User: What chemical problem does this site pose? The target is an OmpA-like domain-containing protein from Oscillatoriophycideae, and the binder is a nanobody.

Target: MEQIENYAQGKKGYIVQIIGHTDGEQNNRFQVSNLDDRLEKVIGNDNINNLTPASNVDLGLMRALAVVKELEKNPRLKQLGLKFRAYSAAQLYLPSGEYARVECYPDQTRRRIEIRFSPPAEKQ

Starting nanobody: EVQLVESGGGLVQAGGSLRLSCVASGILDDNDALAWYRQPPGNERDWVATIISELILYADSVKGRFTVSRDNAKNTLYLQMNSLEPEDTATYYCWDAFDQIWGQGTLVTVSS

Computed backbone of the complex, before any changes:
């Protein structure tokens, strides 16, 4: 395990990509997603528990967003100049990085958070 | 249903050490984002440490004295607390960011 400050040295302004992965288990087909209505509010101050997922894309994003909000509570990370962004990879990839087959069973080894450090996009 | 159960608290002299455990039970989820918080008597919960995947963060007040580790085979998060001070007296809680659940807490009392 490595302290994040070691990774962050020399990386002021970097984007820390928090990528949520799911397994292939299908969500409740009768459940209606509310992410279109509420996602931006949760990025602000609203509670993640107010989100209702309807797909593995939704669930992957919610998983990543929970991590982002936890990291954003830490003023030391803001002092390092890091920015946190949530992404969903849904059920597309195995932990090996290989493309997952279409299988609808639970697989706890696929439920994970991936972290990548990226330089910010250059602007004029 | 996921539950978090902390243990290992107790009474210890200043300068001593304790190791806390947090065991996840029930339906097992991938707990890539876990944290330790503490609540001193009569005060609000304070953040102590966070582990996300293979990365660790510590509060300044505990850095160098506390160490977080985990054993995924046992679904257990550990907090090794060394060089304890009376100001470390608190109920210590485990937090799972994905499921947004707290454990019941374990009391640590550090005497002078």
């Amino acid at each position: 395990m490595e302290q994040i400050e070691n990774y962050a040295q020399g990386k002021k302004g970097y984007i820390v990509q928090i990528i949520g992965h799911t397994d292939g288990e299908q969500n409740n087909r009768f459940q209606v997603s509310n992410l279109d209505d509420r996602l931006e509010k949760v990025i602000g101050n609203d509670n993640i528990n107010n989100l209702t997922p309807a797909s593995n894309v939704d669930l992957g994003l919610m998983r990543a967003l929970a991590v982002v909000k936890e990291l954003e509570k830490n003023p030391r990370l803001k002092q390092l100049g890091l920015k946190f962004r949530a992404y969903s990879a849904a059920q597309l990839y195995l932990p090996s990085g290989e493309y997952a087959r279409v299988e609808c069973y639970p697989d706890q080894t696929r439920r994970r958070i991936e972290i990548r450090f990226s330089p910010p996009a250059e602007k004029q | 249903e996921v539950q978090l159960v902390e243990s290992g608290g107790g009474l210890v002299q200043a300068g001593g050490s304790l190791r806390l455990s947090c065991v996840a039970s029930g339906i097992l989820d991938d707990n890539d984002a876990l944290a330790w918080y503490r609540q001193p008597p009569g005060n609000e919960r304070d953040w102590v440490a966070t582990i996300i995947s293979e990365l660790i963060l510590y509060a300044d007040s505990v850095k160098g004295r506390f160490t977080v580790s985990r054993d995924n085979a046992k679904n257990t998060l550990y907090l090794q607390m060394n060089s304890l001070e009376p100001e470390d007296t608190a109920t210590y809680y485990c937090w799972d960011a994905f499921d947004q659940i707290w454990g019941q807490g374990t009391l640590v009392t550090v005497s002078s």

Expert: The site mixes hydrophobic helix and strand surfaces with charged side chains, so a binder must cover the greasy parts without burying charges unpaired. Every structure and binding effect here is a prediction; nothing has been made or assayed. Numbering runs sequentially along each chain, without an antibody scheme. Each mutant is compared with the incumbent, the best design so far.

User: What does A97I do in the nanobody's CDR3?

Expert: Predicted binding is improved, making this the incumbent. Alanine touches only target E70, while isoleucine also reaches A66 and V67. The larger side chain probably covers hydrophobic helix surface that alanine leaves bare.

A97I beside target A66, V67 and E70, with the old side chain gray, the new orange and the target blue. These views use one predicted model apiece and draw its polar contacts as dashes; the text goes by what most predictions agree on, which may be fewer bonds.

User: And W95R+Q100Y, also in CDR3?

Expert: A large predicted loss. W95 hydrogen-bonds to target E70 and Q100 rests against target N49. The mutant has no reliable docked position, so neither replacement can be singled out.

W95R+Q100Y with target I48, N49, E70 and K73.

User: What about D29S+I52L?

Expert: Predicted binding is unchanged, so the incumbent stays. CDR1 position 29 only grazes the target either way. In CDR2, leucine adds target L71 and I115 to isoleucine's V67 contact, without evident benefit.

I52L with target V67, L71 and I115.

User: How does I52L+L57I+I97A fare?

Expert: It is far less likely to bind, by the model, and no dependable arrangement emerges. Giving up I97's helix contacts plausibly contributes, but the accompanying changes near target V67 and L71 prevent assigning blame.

==

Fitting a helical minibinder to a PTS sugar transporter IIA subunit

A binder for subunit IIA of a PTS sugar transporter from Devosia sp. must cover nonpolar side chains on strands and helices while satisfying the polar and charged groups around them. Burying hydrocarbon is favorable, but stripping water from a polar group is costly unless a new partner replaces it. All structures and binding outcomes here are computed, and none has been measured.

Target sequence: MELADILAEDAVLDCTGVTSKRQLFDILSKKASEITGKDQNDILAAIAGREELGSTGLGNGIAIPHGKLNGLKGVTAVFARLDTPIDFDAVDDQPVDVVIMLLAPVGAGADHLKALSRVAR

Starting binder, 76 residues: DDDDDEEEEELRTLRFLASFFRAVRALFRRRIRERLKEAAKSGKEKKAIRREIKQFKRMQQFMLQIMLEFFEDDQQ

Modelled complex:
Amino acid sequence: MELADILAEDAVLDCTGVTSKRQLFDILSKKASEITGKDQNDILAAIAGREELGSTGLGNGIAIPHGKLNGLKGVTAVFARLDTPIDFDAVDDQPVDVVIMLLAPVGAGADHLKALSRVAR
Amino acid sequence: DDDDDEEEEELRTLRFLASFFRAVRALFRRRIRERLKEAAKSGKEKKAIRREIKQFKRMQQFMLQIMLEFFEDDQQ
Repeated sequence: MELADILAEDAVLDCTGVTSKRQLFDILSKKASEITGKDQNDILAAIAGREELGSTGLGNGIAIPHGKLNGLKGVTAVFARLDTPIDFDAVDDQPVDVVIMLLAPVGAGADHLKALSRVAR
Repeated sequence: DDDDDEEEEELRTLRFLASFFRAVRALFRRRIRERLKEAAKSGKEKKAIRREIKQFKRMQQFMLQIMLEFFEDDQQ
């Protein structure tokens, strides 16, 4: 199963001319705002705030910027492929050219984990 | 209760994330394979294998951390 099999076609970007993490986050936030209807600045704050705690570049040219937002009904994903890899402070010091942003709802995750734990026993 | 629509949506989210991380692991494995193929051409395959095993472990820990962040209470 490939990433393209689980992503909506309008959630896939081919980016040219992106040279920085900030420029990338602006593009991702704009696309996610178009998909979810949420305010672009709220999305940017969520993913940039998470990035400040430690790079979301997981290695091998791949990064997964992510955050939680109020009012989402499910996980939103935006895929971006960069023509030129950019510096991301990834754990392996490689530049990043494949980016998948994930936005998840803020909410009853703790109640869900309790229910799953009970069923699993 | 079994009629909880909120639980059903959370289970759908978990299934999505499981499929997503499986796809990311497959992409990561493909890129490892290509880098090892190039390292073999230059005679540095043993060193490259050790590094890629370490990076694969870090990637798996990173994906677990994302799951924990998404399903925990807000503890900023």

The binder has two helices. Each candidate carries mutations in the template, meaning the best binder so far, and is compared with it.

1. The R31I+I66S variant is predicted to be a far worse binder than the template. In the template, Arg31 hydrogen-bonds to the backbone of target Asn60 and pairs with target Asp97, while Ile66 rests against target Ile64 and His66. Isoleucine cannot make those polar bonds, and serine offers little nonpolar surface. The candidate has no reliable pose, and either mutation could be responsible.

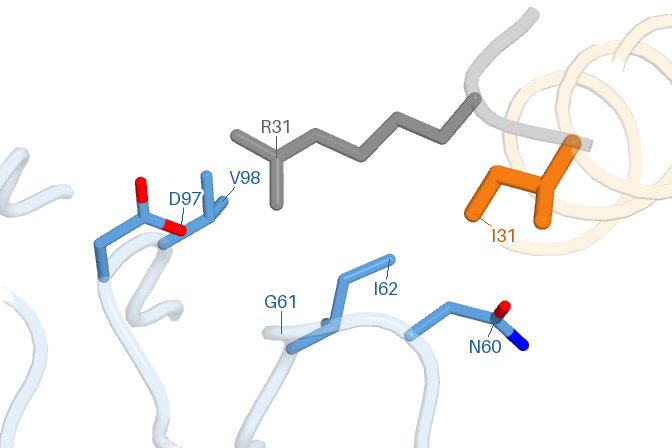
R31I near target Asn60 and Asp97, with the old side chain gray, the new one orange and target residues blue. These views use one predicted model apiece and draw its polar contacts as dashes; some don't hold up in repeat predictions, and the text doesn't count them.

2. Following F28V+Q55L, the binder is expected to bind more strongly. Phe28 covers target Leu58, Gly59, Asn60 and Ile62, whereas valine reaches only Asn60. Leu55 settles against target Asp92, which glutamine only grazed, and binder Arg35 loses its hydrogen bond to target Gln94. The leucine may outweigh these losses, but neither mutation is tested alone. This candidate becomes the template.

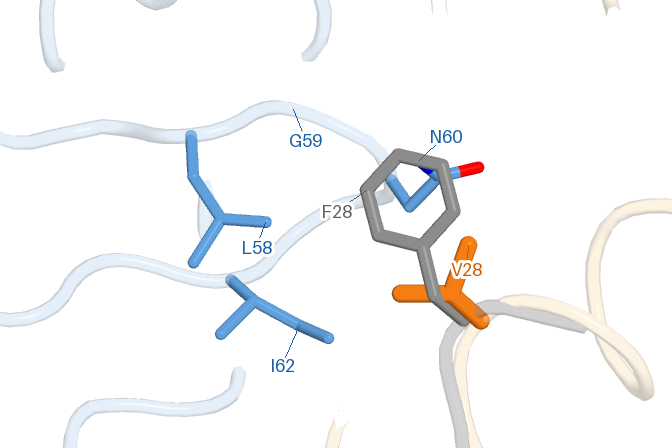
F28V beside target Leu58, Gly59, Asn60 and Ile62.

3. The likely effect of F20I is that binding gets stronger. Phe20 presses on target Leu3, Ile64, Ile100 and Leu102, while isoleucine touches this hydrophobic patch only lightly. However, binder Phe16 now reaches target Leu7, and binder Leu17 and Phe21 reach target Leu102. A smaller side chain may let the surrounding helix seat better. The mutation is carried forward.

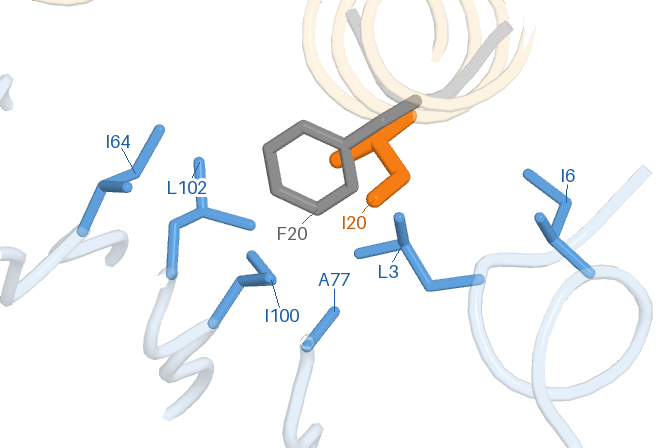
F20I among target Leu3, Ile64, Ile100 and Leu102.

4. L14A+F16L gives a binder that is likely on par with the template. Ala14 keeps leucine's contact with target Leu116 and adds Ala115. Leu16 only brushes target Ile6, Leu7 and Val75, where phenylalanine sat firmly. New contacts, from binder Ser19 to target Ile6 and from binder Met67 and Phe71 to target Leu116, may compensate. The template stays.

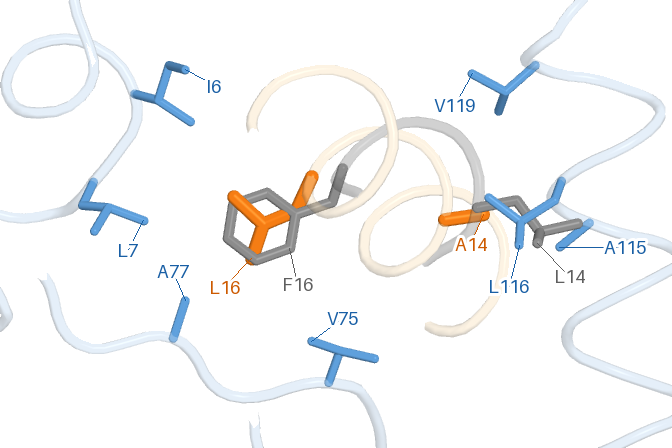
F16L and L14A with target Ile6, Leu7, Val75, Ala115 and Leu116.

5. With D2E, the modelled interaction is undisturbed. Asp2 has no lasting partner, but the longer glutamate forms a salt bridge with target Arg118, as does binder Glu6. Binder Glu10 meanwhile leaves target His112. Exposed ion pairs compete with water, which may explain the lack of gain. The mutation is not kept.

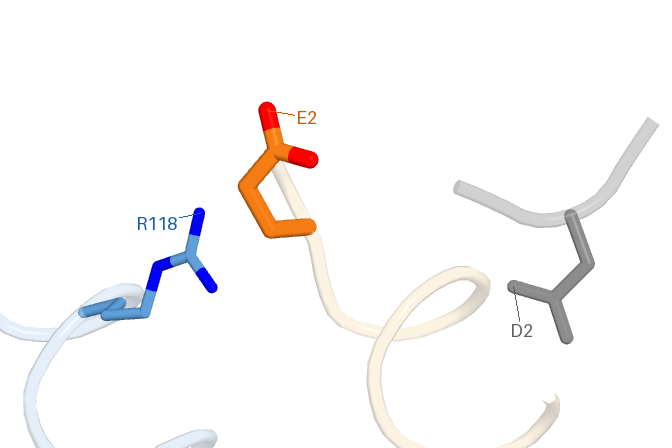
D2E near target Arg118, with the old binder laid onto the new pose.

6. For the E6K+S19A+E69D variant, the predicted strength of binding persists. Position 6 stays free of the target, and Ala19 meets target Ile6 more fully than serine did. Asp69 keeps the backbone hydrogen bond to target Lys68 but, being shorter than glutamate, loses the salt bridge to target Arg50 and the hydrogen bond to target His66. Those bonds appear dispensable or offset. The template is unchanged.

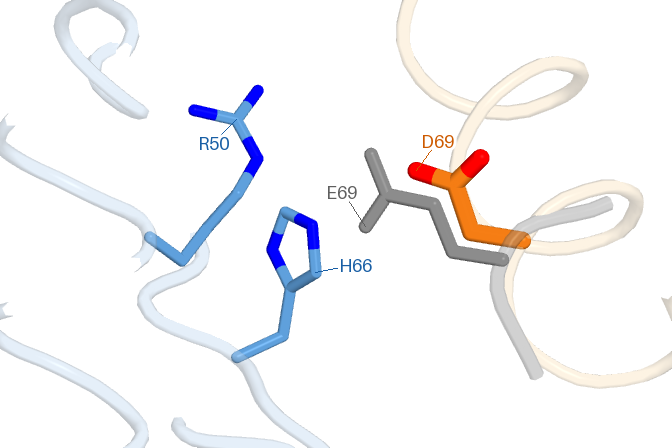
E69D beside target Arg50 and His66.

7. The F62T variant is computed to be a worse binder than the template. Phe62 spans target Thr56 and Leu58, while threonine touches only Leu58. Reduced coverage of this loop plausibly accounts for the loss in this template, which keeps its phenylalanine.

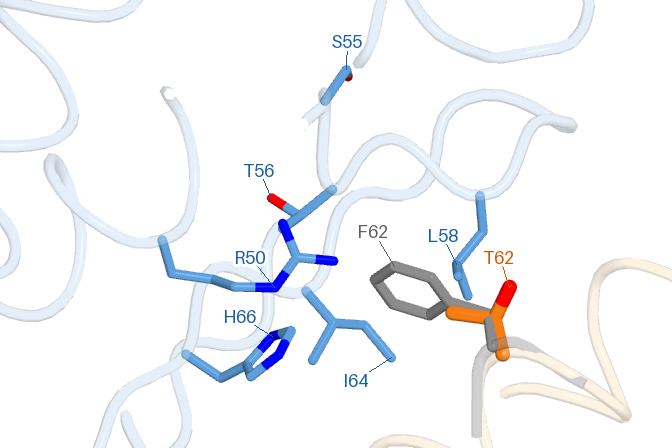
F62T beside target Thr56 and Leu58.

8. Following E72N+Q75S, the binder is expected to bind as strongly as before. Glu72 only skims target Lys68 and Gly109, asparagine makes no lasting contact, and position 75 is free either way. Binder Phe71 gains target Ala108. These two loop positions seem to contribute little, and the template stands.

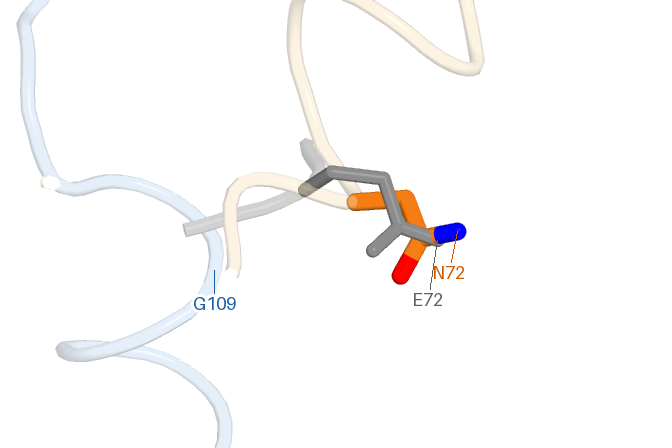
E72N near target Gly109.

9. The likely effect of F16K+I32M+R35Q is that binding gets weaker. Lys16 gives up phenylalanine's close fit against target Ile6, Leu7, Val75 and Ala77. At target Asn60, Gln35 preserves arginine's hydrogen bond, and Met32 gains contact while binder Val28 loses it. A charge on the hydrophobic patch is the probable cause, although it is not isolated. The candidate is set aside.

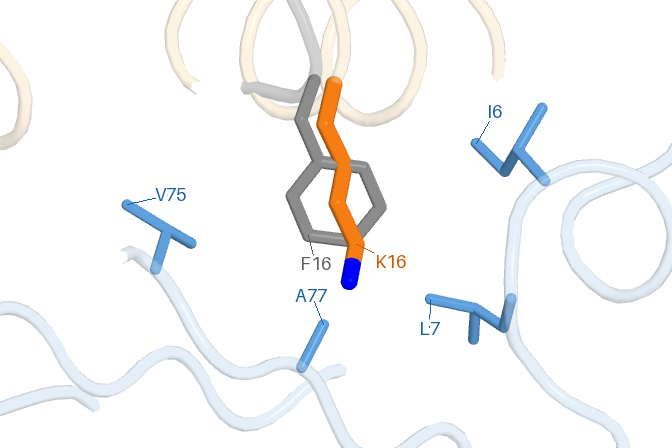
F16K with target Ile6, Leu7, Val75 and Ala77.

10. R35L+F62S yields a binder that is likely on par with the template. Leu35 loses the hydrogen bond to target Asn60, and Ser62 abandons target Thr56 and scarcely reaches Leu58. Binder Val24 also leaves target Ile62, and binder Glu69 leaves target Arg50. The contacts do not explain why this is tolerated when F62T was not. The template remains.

◆ **PROBLEM DESCRIPTION**
In the listing above, find the line containing "User: And W95R+Q100Y, also in CDR3?" and the line containing "User: How does I52L+L57I+I97A fare?". Output them and every line between, exactly, and nothing else.

◆ **WORKED SOLUTION**
User: And W95R+Q100Y, also in CDR3?

Expert: A large predicted loss. W95 hydrogen-bonds to target E70 and Q100 rests against target N49. The mutant has no reliable docked position, so neither replacement can be singled out.

W95R+Q100Y with target I48, N49, E70 and K73.

User: What about D29S+I52L?

Expert: Predicted binding is unchanged, so the incumbent stays. CDR1 position 29 only grazes the target either way. In CDR2, leucine adds target L71 and I115 to isoleucine's V67 contact, without evident benefit.

I52L with target V67, L71 and I115.

User: How does I52L+L57I+I97A fare?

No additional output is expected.